There are several models in which this ability turns out to be valuable - and worth a lot.

Build to relocate - this model means to bootstrap with a geographic pivot in mind - hack together a product with a small team in Israel, win over a niche and then transfer the bulk of the organization to America. This requires careful choreography and a properly calibrated set of incentives early on, but is doable as long as the head is kept level and the hands steady. I consider Sentinel One and Ultima Genomics as a examples of this pattern.

Going for the long-term with deep-tech - going a bit against the splashy zeitgeist of the 2010s, when a company has a deep technology but lacks a well-formed market, the strategy is to keep low, slow and stable until something changes and the technology is suddenly in a great demand. Such are the stories of Mobileye, Vayyar and Flytrex. This attitude requires persevering through years of austerity, or extreme luck being bought out early – one example of the latter being Alooma.
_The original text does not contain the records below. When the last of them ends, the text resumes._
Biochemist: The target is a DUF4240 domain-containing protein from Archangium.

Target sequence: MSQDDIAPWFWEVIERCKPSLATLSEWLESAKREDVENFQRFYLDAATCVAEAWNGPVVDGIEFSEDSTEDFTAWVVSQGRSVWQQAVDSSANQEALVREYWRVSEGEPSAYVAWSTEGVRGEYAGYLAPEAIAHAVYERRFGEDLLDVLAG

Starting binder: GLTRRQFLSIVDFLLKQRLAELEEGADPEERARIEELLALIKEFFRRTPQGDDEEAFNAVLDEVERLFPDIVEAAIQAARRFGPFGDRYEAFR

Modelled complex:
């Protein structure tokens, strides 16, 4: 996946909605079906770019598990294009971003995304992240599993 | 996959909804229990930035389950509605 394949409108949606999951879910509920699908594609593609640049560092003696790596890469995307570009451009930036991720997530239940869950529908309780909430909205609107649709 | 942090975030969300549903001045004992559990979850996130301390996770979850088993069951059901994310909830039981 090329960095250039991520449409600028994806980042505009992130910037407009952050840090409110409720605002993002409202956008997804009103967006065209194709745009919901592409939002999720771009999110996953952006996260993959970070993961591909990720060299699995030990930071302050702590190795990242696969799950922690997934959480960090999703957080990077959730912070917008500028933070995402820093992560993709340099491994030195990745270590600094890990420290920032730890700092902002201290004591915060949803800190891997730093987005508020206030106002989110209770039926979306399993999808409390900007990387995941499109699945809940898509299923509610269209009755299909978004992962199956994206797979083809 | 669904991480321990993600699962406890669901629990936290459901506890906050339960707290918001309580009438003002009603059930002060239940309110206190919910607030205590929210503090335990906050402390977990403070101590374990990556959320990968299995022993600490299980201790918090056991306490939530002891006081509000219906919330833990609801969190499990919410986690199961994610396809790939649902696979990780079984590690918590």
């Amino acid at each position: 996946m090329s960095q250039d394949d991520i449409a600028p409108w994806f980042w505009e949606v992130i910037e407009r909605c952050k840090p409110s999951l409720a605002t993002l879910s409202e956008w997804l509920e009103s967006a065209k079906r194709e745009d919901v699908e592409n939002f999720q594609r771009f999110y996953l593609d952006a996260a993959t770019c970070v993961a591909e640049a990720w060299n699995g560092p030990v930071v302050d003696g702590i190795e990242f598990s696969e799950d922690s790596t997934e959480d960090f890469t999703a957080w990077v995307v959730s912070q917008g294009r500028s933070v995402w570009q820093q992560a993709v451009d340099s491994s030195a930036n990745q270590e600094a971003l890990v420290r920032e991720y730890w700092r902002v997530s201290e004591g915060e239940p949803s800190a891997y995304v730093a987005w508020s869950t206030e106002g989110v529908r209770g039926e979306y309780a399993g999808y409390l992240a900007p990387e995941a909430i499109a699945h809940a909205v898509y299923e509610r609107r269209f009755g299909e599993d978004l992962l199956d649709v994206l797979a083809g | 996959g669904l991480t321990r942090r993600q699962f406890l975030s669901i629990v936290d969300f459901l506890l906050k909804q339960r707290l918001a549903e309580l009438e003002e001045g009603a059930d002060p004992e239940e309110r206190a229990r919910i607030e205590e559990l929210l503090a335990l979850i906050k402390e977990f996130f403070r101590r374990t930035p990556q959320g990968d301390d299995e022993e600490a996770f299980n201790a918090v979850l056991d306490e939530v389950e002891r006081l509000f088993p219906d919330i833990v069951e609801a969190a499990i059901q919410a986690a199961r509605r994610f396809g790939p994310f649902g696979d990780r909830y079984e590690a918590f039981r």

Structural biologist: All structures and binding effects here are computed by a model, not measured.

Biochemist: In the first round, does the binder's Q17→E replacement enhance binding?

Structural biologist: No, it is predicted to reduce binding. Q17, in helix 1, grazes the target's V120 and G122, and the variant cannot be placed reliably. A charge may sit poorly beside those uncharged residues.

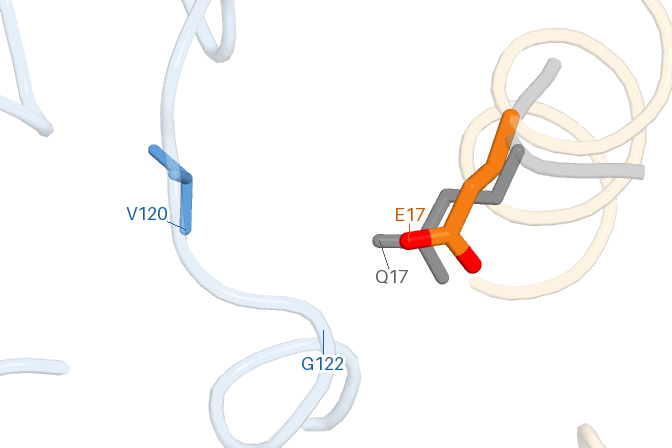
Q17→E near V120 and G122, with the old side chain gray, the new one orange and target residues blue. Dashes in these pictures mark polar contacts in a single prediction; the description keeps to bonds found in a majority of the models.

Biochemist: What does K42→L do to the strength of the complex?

Build a deep-product company - this is similar to the deep-tech model, but here the play is to focus on a single, predetermined and highly fit product idea from the get go. For a product company, success involves growing organically to a medium size. To pull that growth off, the founders need to be professional managers, which is a rare sight in Israel and almost an impossibility given first-timer founders. Companies following this pattern are Lightricks, Gong.io and JoyTunes.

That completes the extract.